With winter quickly approaching, Watauga County Schools would like to remind families how the district makes and communicates decisions about the operation of school during inclement weather.
This year, thanks to additional equipment and student laptops purchased in response to the COVID-19 pandemic, the district plans to utilize remote learning on certain school days that would have otherwise been cancelled and later made up due to inclement weather.
Superintendent Scott Elliott said the districts’ period of remote learning in the fall had prepared WCS with the equipment and experience it needed to operate school remotely on snow days this winter.
“Our experience with remote learning has given us the opportunity for the first time to hold school remotely on days that winter weather would have ordinarily forced us to close our doors,” Elliott said. “While remote learning can’t fully replace what our students experience in our classrooms in person, it will give us much needed flexibility to mitigate the impact missing 15 to 20 days a year because of inclement weather can have on instruction.”
Elliott said that using remote learning to replace snow days this year would eliminate the need for Saturday school, protect Christmas and Spring break and help ensure that the school year would not need to be extended into late June to make-up for snow days.

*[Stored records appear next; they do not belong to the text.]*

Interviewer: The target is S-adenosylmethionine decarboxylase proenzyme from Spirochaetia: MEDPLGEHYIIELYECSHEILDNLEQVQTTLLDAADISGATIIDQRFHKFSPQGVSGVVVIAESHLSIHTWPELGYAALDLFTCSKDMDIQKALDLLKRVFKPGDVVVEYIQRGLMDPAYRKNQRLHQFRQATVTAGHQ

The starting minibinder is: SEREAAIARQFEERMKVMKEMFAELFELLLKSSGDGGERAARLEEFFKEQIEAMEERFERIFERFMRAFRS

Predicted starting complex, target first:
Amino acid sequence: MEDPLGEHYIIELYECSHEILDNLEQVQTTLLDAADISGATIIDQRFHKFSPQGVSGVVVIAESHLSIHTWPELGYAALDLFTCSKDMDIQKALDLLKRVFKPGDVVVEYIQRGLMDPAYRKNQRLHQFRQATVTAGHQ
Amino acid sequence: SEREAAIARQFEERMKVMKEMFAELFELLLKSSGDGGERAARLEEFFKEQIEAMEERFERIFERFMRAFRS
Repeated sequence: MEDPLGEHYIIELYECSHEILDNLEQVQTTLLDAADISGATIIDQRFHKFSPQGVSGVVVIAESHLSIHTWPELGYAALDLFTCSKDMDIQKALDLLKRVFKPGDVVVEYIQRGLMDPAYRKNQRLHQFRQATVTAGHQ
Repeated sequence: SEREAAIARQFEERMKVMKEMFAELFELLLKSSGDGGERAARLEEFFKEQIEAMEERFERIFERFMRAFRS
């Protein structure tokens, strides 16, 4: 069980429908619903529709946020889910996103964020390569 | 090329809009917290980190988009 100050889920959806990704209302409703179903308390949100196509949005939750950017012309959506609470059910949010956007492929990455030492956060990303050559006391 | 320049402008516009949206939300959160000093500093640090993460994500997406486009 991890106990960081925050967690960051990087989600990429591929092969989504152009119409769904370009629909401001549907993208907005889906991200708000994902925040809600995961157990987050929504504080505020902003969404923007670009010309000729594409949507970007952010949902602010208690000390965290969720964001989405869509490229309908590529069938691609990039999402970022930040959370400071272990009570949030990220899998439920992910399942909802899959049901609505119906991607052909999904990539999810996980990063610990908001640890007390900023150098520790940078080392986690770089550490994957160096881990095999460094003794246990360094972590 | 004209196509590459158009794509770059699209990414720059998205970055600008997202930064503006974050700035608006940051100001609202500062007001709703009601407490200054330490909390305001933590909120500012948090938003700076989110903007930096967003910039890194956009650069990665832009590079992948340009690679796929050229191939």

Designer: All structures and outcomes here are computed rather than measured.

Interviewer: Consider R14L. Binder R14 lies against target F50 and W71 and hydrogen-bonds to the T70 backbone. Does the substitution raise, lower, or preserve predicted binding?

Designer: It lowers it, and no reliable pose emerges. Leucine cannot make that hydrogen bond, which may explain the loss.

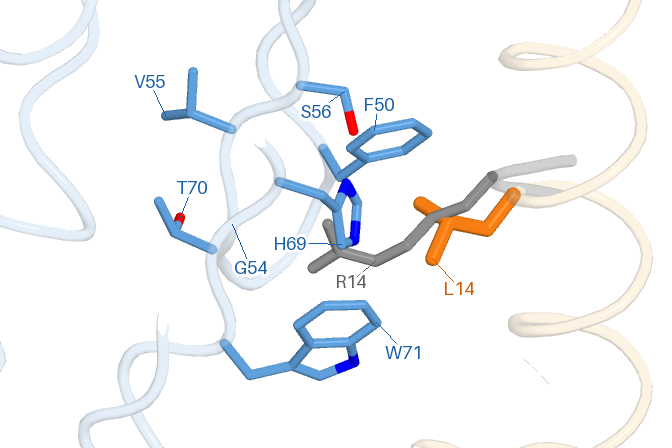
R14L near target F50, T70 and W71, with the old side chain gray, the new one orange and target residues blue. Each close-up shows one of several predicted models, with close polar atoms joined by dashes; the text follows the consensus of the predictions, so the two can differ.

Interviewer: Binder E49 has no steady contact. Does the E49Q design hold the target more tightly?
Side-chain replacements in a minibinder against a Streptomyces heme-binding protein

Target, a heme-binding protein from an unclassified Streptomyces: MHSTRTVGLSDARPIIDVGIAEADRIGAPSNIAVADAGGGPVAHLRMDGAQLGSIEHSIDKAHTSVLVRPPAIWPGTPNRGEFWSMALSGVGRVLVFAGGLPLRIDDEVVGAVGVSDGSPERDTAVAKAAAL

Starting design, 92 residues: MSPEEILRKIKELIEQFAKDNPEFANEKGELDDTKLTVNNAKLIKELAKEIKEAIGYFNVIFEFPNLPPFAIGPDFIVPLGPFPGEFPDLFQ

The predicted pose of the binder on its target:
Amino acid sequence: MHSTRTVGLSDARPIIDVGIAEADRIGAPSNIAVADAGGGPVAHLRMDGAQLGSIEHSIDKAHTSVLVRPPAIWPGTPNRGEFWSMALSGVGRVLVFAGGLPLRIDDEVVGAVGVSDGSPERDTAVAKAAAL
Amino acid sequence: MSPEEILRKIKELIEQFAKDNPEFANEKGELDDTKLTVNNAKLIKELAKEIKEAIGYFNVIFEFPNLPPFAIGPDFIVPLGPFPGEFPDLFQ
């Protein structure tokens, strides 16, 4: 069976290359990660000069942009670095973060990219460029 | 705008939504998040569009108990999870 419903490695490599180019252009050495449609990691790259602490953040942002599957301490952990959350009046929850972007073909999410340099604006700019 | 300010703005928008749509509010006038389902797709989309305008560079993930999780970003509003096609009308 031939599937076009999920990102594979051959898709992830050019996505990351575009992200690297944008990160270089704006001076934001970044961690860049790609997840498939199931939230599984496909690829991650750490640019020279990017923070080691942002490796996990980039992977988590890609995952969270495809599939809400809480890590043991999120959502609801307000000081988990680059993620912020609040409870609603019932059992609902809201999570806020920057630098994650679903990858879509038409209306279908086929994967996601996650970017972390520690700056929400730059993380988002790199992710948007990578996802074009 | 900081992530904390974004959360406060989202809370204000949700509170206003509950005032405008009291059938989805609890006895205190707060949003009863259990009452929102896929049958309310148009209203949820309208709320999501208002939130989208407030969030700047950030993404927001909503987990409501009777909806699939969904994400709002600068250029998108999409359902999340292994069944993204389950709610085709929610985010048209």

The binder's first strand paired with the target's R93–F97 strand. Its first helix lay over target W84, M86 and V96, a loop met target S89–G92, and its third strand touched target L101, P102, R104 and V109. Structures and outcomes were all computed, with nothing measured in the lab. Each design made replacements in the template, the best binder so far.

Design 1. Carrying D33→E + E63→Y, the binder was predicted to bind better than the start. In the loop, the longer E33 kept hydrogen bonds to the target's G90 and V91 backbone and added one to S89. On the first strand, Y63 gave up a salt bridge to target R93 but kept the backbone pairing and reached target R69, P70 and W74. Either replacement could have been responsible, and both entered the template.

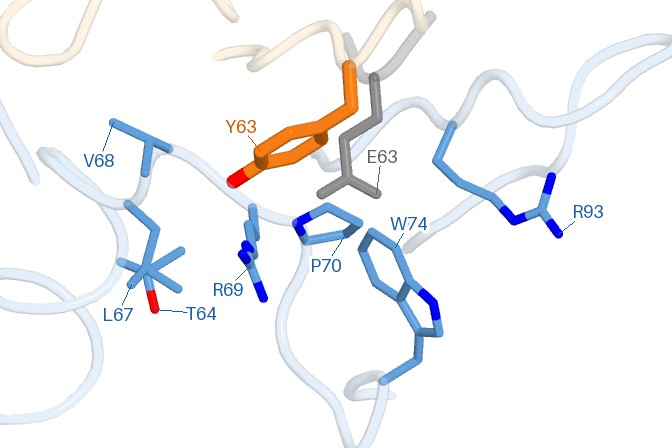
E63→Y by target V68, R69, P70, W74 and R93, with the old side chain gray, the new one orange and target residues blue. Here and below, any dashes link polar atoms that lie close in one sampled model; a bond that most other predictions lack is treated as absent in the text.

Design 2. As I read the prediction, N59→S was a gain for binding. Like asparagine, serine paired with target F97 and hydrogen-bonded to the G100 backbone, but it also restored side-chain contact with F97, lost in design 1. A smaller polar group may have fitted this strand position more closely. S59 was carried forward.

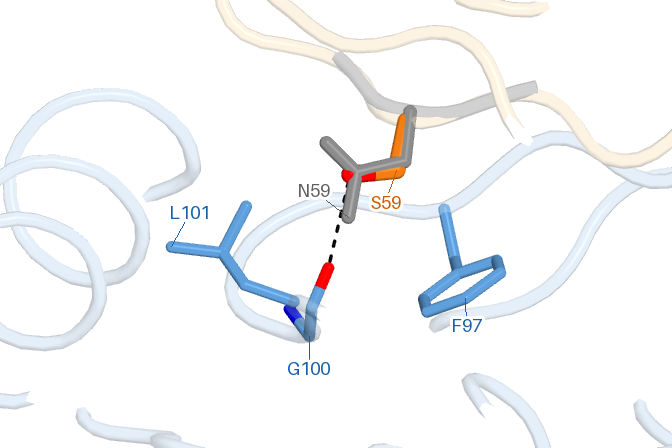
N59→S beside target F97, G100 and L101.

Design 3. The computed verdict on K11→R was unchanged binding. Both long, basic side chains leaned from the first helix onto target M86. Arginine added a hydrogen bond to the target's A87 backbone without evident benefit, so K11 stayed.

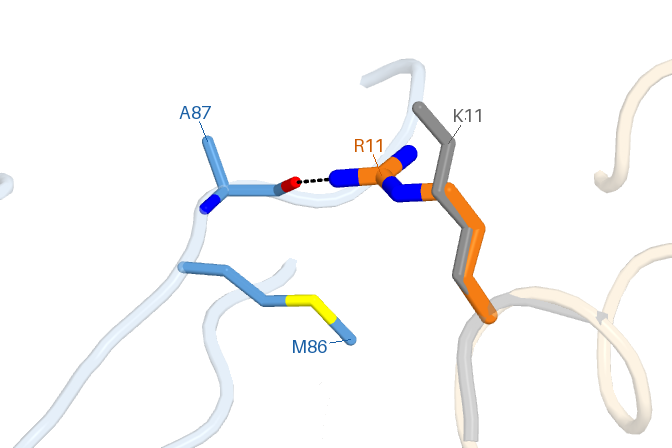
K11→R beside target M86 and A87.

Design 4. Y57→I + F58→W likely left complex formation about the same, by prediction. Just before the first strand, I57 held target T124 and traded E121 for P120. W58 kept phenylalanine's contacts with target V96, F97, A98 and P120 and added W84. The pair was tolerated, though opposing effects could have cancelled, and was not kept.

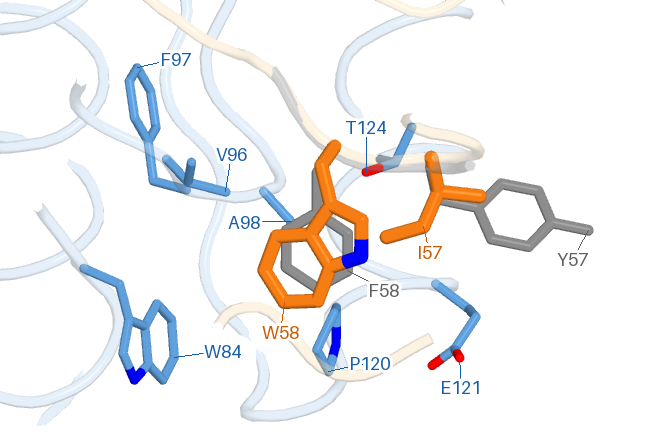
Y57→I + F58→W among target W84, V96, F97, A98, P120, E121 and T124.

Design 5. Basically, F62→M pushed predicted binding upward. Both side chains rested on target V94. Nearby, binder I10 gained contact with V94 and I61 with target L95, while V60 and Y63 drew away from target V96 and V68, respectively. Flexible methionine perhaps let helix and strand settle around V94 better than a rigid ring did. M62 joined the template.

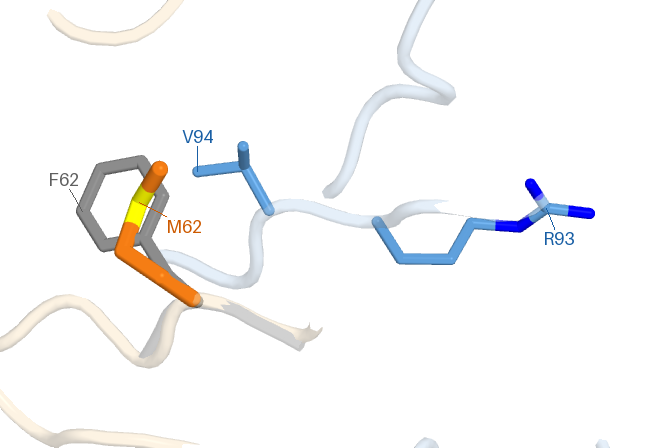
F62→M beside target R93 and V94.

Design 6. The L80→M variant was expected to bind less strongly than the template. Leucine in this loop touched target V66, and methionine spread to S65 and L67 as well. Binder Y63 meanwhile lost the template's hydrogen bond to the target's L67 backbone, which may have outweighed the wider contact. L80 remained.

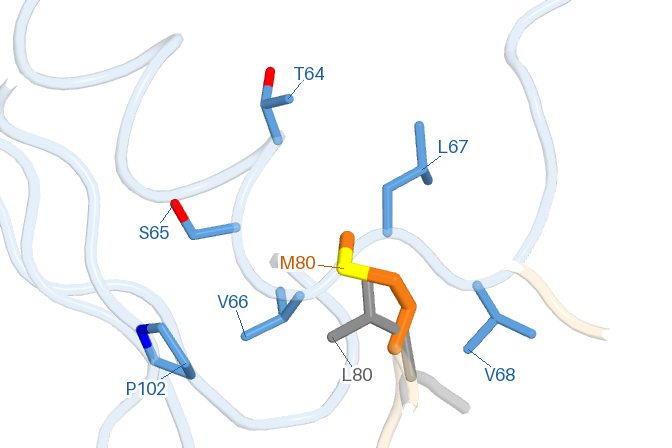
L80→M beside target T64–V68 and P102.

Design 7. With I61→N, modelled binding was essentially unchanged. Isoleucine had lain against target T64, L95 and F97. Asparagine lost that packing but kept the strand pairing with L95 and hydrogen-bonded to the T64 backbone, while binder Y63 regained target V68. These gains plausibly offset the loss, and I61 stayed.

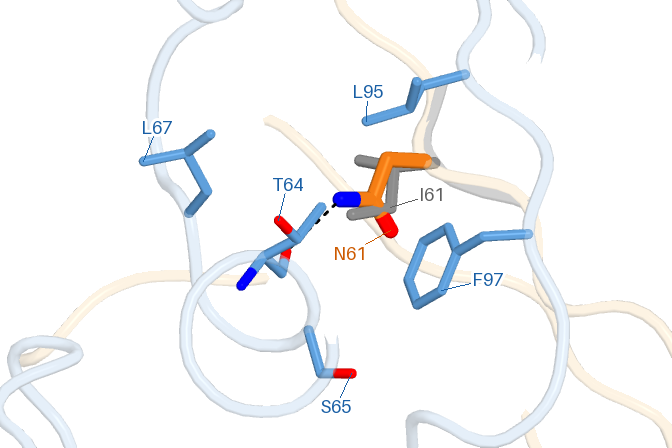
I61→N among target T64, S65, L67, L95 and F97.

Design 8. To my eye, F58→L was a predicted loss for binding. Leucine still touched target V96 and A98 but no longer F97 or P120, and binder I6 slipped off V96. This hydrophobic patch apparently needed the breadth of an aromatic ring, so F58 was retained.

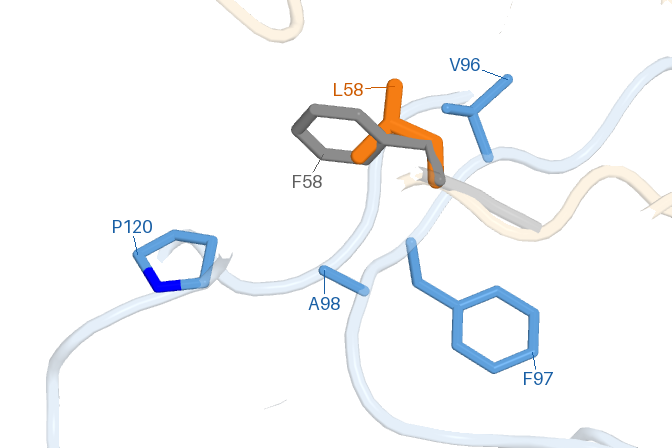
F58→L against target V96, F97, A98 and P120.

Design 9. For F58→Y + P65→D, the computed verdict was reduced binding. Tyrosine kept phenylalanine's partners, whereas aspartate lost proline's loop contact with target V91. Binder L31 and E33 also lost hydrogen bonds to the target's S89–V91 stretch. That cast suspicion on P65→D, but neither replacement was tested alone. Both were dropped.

However, remote days will not completely eliminate the need to make up all the days Watauga Schools typically miss each year.
This year, the North Carolina General Assembly mandated that school districts build five remote learning days into their calendars. Watauga County Schools used the first of those required days to close school buildings for students on Election Day. Elliott said the remaining four would be used to cover snow days — especially before Christmas break so that exams could be given at the high school before students went home for the holidays.
“If we find that these remote learning days are successful, we have the option to use more if we need to,” Elliott said. “We’ve had a very productive experience with remote learning in the past, and if we see those high levels of participation and good use of time continue going forward, it’s my hope we will be able to use remote learning even further to limit the number of days missed.”
However, Elliott warned that if the days are not used effectively, then remote learning on snow days will be limited moving forward.
While WCS has been able to provide take home devices to many students over the course of this year — along with more than 200 wifi hotspots provided to homes with no landline internet access — Elliott said there were still pockets the community for whom high speed internet access was simply not available.
“Remote learning this year has made it more clear than ever that a number of families across our county face significant challenges accessing high speed internet,” Elliott said. “Teachers will work with students who won’t be able to access the internet at home to prepare materials to supplement their remote learning days. It’s not necessarily an ideal solution, but until high speed internet infrastructure is extended into rural communities across Watauga, our staff will do everything possible to ensure our students have equal access to the materials they need to learn.”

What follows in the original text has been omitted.